GIVEN RECORDS: Begin

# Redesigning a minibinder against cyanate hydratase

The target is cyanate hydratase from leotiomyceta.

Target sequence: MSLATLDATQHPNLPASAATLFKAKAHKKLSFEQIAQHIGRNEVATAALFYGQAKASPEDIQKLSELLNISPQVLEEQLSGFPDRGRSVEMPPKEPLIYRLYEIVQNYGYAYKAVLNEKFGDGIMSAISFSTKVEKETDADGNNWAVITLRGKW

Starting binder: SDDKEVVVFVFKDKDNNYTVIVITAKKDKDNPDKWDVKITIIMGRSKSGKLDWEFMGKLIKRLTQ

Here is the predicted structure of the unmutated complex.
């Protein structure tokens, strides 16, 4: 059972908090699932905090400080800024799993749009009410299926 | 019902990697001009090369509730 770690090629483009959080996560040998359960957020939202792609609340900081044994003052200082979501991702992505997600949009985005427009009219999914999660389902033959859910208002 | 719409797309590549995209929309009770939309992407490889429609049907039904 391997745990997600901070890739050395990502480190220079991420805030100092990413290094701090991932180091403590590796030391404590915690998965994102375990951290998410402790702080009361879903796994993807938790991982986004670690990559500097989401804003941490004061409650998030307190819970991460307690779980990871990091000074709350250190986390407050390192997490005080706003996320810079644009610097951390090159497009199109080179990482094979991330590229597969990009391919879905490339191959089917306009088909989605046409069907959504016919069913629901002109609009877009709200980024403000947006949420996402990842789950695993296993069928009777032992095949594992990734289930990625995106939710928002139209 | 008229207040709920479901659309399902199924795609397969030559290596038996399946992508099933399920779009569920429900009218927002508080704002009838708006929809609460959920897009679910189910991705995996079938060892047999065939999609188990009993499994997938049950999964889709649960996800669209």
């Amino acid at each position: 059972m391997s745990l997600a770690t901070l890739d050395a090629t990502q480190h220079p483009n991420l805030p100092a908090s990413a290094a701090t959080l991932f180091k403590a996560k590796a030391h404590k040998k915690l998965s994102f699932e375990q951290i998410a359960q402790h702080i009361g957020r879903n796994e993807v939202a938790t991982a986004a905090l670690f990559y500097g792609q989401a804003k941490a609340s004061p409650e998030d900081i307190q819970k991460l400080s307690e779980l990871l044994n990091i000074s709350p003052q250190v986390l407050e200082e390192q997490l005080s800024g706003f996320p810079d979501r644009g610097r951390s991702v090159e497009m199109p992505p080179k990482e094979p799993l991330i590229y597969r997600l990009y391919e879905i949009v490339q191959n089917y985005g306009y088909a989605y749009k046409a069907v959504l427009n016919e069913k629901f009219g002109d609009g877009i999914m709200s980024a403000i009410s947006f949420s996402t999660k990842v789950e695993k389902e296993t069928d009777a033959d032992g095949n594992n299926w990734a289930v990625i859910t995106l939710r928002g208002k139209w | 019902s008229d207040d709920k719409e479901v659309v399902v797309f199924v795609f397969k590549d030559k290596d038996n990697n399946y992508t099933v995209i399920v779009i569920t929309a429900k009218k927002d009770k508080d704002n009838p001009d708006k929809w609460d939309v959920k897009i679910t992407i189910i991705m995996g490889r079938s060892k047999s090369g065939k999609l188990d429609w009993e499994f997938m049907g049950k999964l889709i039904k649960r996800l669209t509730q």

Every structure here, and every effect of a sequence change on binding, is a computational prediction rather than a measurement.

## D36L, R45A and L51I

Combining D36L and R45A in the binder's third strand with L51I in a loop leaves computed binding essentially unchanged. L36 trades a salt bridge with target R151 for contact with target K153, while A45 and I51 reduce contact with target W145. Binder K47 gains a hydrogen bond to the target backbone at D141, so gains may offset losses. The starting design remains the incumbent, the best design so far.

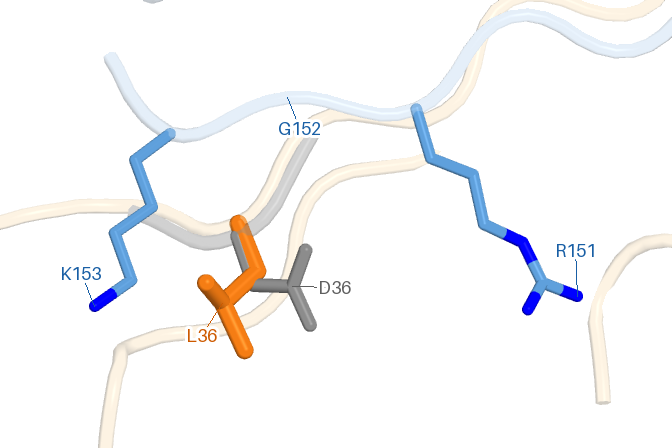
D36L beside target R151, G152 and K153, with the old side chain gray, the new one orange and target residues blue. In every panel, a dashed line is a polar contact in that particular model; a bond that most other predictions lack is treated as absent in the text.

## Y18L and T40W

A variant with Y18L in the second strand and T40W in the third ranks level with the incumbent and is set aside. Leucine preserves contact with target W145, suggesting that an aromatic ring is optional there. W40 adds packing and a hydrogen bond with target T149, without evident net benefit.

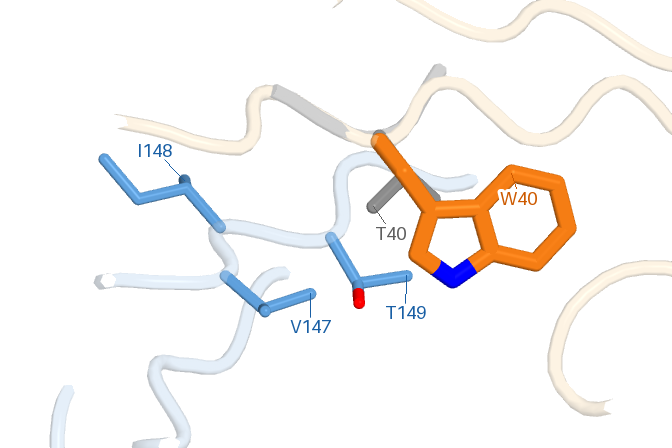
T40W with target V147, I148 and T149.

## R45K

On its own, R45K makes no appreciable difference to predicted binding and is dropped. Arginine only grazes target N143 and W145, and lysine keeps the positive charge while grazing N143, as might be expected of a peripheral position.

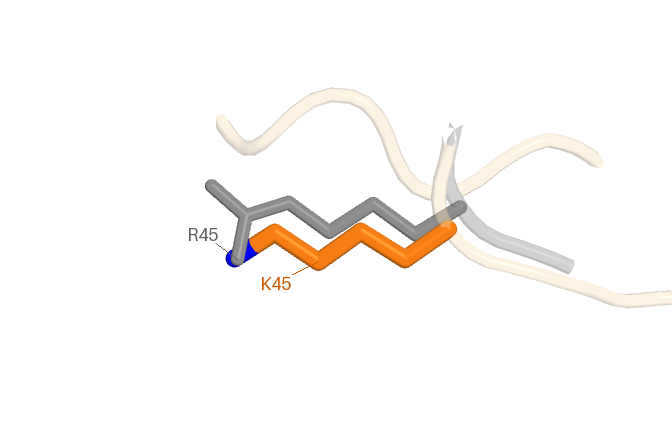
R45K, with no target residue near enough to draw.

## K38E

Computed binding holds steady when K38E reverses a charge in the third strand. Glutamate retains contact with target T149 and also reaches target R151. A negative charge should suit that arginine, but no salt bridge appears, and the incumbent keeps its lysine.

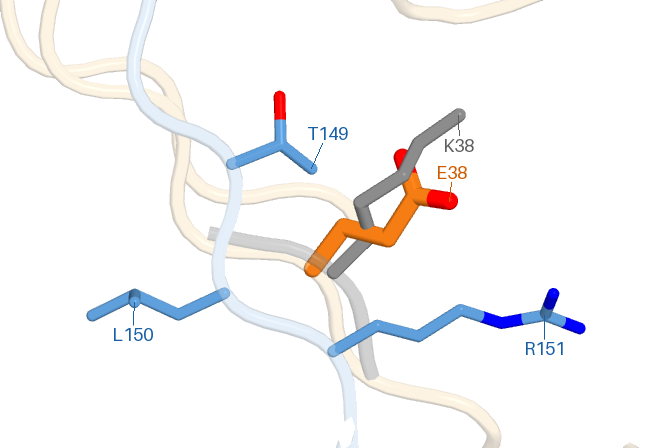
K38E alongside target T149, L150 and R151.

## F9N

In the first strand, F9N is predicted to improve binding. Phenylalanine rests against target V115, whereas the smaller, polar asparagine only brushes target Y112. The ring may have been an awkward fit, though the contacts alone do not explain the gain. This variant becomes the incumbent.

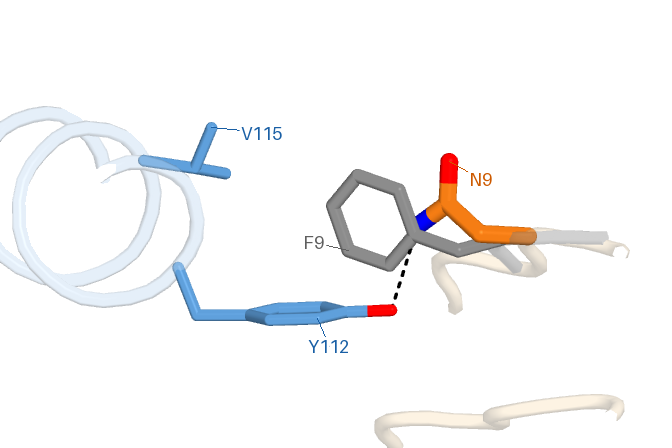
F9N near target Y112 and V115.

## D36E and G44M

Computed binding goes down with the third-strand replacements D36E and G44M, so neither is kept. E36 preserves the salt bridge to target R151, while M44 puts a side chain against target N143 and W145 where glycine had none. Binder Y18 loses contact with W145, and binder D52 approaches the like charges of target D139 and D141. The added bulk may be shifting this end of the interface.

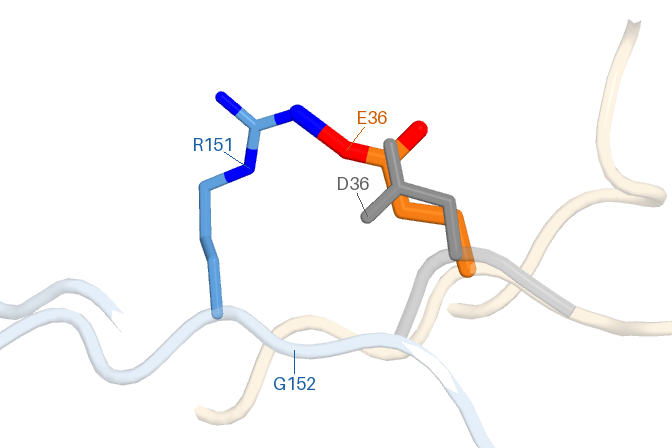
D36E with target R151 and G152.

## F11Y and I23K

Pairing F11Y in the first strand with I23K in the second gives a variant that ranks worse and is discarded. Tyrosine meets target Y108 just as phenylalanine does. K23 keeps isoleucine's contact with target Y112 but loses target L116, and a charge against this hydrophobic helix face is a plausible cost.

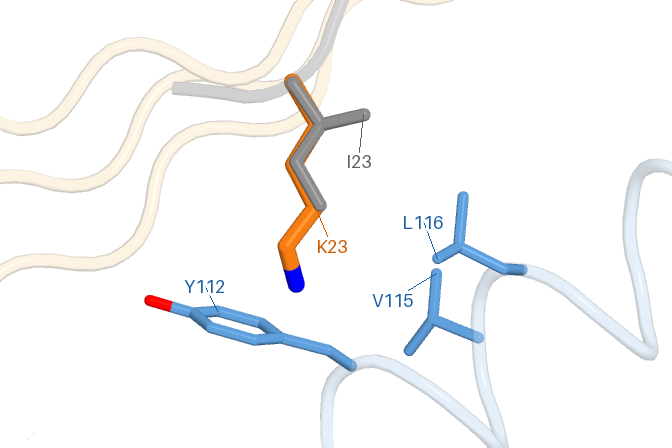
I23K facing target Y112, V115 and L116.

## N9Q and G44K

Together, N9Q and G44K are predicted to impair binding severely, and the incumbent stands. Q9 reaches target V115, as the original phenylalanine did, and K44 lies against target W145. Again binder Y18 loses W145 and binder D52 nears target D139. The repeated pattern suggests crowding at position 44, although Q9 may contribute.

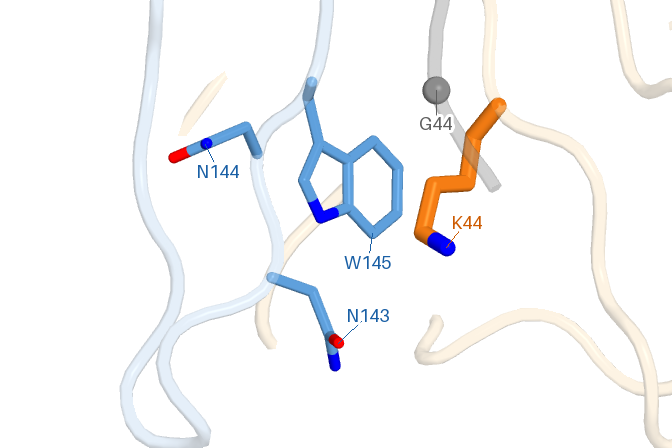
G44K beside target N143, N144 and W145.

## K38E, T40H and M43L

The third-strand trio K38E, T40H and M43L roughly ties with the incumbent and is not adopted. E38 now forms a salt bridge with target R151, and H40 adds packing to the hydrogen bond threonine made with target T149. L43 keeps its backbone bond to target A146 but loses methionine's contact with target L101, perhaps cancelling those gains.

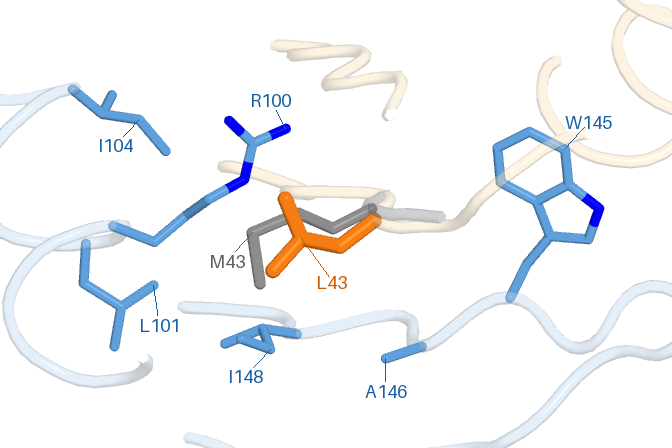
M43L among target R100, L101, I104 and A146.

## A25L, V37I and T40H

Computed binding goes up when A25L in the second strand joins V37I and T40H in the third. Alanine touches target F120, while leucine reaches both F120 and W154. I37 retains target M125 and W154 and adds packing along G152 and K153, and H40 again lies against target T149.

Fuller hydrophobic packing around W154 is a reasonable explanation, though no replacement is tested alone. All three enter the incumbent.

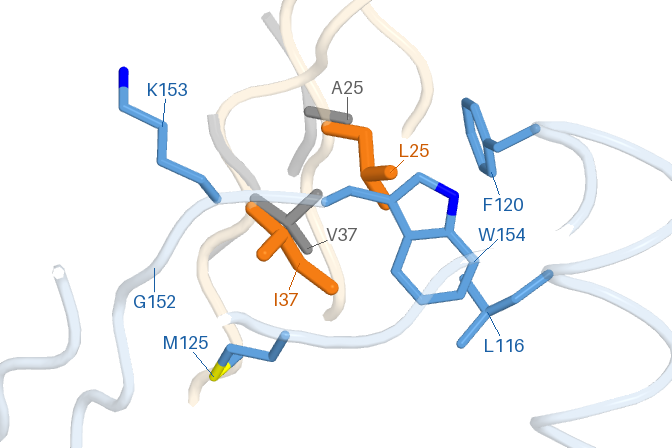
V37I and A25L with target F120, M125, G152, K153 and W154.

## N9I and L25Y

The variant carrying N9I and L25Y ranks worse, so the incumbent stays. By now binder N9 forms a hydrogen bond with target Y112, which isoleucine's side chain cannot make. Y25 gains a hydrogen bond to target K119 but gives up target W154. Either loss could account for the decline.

GIVEN RECORDS: End

- **EXERCISE AIM**:
Go through the data and gather every line that holds "polar".

- **RESPONSE TO THE TASK**:
D36L beside target R151, G152 and K153, with the old side chain gray, the new one orange and target residues blue. In every panel, a dashed line is a polar contact in that particular model; a bond that most other predictions lack is treated as absent in the text.
In the first strand, F9N is predicted to improve binding. Phenylalanine rests against target V115, whereas the smaller, polar asparagine only brushes target Y112. The ring may have been an awkward fit, though the contacts alone do not explain the gain. This variant becomes the incumbent.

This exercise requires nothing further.